Beer, 26, is more a traditional Australian player, with long vowels, short words and light-coloured, spiky hair. He has never played at the SCG and is the latest slow bowler to have shot from the selectors' test-tube. The panel has preferred Beer to Doug Bollinger, with Ben Hilfenhaus holding on to his spot.

Clarke is not worried by Beer's lack of experience at the ground and expects him to have a big impact from the third day, when the pitch is expected to offer significant turn. "I made my debut in Bangalore and I'd never been to Bangalore before, never seen that change room, never played a game on that wicket," Clarke said. "It's no different. He's lucky enough to make his Test debut at the SCG in front of a full house."

Peter English is the Australasia editor of Cricinfo

Comments have now been closed for this article

  • Dummy4 on January 3, 2011, 7:42 GMT

    this an opportunity once in life .... to replace likes of "great THE punter" ... all the best young man.

  • Asoka on January 3, 2011, 7:11 GMT

    John S Stewart is right, Peter English has forgotten Sri Lankan born and brought up Dav Whatmore who went on to become a successful coach, guiding Sri Lanka to win the 1996 World Cup. Was he the first player of Asian origin to play for the Aussies?

  • Syed on January 3, 2011, 1:58 GMT

    Agree with Faizal23 and others. These pages and media are making too much out of his faith.
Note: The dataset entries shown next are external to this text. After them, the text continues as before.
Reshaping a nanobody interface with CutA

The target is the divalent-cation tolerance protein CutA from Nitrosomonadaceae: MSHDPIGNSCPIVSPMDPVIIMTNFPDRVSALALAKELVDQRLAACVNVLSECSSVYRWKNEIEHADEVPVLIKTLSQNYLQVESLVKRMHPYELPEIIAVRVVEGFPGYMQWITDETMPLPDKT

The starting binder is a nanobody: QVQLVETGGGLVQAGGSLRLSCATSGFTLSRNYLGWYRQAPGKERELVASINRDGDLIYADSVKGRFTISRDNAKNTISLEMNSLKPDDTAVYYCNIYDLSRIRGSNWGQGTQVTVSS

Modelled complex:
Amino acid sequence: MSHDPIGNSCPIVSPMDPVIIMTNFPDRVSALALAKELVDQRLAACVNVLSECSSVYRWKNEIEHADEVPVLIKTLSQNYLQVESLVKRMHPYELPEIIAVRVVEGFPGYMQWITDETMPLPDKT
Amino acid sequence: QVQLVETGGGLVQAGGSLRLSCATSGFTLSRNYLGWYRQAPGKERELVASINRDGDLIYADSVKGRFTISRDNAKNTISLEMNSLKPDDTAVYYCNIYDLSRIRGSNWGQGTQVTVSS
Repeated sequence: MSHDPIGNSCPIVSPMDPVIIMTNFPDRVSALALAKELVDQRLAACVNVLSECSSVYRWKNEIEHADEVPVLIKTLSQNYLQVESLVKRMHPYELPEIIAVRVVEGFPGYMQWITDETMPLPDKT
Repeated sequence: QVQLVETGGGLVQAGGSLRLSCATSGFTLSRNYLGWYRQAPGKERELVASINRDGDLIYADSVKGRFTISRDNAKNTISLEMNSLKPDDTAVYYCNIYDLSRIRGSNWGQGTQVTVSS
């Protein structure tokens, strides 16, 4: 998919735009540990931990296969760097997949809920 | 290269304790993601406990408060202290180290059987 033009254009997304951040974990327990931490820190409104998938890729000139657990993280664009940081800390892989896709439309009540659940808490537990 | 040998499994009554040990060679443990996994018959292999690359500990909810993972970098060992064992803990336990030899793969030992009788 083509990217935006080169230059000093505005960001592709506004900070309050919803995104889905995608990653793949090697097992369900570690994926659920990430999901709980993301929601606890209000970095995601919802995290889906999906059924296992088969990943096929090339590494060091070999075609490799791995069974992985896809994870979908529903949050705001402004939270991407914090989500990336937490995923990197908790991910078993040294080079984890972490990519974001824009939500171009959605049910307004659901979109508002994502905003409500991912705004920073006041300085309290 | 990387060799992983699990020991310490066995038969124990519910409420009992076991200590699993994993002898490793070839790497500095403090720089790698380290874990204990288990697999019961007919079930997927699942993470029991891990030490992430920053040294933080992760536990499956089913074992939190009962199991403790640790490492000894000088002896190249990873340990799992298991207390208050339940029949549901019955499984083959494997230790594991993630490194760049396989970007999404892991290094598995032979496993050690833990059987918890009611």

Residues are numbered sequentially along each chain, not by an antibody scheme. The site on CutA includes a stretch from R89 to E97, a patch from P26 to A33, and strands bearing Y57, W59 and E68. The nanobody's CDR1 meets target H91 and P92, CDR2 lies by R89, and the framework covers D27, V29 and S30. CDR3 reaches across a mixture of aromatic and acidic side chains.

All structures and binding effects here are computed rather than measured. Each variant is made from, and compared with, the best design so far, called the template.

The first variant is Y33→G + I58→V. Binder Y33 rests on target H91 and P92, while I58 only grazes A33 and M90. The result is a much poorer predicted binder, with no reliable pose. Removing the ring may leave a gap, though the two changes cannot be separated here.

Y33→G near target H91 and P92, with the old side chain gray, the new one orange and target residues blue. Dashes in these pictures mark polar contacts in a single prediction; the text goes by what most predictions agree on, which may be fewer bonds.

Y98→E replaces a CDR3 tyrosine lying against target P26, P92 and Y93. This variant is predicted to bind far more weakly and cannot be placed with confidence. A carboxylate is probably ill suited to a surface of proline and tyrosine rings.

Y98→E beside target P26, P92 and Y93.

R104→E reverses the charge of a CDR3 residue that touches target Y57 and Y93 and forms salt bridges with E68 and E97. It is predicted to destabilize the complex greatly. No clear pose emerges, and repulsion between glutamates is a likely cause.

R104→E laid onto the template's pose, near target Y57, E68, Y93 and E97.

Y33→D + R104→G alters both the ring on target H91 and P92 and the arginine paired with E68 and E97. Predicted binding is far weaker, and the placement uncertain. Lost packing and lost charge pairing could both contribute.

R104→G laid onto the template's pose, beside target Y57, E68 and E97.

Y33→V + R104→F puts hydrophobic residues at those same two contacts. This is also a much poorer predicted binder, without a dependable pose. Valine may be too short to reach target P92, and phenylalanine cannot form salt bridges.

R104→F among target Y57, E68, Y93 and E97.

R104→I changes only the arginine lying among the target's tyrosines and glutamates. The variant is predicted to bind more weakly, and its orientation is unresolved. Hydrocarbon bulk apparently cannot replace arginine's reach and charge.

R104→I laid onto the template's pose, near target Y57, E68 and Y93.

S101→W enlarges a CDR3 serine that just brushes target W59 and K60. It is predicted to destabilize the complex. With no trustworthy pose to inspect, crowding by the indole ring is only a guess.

I wonder they would present it the same way for first Hindu, Jew, Mormon etc.... why can't they just say the first Pakistani??

    All the best to him, as I wait for his batting to start after lunch.....
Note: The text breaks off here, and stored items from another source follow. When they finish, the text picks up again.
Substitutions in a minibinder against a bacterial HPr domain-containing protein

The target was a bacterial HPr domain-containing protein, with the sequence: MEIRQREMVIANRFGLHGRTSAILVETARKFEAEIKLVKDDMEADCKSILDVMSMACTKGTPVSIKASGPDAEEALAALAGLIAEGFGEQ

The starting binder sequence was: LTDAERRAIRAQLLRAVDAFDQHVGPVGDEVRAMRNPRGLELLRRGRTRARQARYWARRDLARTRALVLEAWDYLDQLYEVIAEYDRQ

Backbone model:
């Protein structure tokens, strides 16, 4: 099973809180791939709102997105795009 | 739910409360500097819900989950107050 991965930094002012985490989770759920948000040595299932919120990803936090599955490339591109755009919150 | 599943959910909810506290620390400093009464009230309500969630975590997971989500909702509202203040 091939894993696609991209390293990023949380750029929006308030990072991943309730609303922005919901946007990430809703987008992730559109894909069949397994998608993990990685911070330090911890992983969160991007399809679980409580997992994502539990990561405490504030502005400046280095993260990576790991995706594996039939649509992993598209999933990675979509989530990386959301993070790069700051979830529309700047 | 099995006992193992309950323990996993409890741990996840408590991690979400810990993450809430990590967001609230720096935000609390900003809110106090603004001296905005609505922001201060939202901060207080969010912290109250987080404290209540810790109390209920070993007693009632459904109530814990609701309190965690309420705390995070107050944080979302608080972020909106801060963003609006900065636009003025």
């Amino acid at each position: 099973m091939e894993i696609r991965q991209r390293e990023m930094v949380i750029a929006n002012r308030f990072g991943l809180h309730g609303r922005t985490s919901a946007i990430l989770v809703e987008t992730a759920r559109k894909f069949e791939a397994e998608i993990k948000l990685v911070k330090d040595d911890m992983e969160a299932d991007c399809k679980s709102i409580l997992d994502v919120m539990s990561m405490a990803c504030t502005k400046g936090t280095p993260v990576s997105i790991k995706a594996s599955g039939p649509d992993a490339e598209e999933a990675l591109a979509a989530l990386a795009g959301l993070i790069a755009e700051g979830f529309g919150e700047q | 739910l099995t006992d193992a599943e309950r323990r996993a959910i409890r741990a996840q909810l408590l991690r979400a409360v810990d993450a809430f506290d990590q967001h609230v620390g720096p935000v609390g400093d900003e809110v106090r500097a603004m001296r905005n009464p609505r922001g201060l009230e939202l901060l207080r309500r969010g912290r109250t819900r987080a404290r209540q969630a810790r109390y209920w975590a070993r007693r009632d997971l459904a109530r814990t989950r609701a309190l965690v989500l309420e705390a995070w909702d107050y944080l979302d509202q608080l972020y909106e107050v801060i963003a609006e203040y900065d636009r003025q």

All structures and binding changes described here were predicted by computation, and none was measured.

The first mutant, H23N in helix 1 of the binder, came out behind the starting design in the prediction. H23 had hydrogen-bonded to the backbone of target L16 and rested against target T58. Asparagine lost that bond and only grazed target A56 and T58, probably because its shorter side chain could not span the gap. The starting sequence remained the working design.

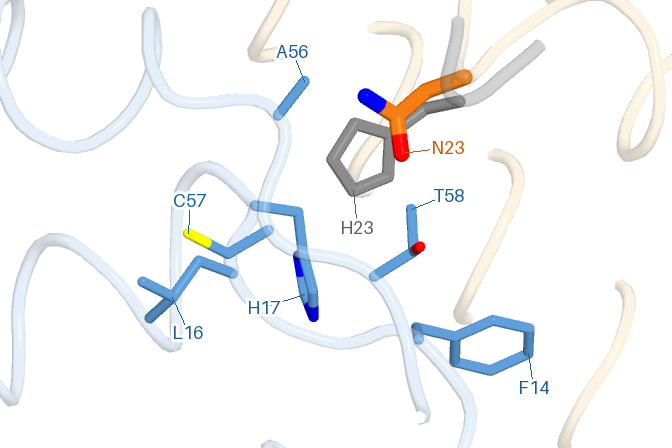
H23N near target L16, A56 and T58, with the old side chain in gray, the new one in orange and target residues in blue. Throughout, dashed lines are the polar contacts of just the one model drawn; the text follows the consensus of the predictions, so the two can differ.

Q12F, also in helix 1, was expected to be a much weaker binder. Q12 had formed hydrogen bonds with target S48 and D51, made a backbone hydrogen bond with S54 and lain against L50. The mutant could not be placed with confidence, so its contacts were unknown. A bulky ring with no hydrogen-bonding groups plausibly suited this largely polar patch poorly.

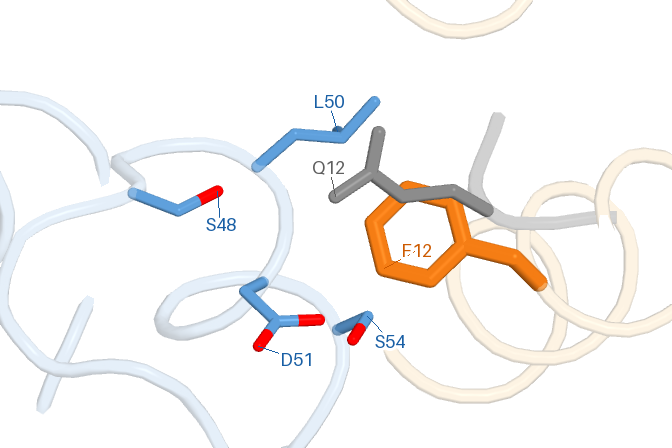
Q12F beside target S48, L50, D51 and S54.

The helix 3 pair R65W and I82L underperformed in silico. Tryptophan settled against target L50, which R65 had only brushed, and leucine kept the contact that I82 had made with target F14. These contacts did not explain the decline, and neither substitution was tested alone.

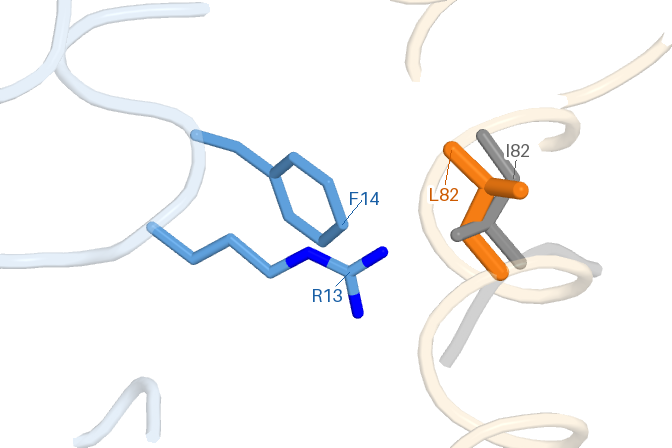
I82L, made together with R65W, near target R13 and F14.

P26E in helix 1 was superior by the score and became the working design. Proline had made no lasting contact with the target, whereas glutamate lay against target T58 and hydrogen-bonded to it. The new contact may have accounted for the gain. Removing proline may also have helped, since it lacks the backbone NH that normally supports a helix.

  • Dummy4 on January 3, 2011, 1:20 GMT

    Qualified pilot from Pakistan...Hope its only records that he breaks!

  • Dummy4 on January 3, 2011, 0:26 GMT

    Dav Whatmore who played 7 tests for Australia was born in Asia... Sri Lanka

  • Adil on January 3, 2011, 0:07 GMT

    Go Usman go! However, what really amazes me in this whole episode is Australian media's great penchant to refer to Khwaja as the "first Muslim" etc. etc. Why "Muslim" - what has Khwaza's religious identity got to do with his cricketing credentials. When Imran Khan played for the first time for the NSW team, no one mentioned as the first Muslim playing for NSW. Why this reference to religious affiliation of a particular religion of a player now. Has 9/11 eroded our mimimum most sense of secular intrepretation of issues where faith has no relevance or role in deepening the significance of a story.
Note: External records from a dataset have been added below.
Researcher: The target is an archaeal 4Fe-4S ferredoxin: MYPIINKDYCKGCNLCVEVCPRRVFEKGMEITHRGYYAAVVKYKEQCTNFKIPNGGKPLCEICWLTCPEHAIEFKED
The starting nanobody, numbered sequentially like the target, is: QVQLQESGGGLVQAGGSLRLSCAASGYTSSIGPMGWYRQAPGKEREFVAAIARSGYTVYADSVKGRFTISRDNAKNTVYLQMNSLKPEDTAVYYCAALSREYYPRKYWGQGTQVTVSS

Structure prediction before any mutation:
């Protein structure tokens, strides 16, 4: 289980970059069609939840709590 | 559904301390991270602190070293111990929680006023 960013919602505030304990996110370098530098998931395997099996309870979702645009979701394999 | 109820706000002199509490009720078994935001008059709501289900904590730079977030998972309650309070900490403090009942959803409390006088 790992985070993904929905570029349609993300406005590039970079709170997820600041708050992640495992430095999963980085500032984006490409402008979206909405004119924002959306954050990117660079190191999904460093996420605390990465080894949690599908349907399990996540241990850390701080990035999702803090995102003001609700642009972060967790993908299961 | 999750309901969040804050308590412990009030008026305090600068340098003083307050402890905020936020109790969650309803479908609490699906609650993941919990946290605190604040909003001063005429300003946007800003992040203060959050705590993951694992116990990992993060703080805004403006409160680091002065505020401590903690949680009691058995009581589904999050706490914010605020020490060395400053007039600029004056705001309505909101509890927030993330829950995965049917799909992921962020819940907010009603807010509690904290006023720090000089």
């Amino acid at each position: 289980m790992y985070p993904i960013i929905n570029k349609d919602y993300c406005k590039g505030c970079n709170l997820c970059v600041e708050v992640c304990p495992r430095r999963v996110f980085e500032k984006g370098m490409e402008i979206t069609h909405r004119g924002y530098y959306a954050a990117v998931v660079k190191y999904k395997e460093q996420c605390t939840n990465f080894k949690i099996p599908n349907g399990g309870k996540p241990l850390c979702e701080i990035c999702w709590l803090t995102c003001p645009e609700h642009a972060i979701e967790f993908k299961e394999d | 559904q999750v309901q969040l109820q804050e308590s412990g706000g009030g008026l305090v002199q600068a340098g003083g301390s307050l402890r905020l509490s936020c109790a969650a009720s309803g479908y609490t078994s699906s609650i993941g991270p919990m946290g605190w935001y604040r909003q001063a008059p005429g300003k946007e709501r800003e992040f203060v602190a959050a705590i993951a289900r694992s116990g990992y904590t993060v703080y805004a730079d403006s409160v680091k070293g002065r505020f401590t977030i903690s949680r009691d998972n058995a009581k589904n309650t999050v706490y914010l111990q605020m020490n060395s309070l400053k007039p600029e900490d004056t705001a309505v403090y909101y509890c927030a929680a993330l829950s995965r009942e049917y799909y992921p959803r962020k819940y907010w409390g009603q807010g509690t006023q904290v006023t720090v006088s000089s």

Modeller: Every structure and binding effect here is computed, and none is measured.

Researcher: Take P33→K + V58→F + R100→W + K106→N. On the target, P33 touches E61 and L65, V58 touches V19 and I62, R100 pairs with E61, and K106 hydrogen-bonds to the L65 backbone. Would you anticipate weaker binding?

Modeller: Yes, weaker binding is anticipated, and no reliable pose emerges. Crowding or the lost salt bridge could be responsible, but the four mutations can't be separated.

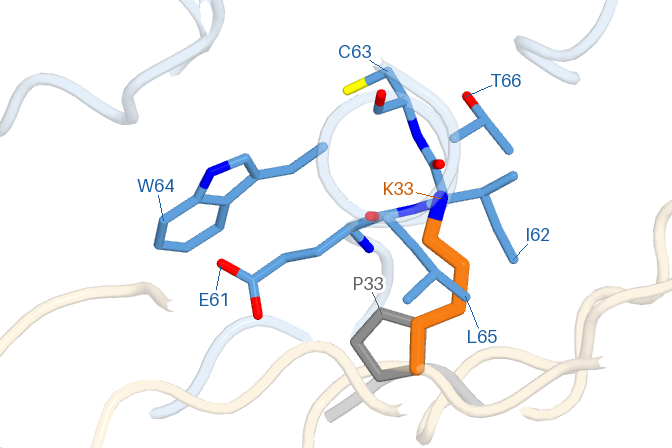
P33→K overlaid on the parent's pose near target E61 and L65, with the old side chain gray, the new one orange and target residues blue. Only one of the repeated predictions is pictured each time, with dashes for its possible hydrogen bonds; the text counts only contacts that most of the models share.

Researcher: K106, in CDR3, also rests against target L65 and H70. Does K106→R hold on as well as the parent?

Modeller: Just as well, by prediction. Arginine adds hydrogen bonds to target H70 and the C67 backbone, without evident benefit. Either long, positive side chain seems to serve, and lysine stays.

  • Dummy4 on January 2, 2011, 23:47 GMT

    Great job buddy, go on and play for the ozs like ponting

  • Dummy4 on January 2, 2011, 22:11 GMT

    We are whit you Usman Khawaja

  • Dummy4 on January 2, 2011, 20:54 GMT

    Go all out ,Front foot Attcaking shots ....V best of Luck to Usman Khawaja

  • Martin on January 2, 2011, 17:26 GMT

    I hope Khawaja has a sense of humour; he's going to need it when he experiences the warming embrace of Anderson and Tremlett. Lets drop this faith stuff and hope the faith he has is in his own ability - he is especially going to need that. He's been picked to play for Australia - a fantastic achievement for a player.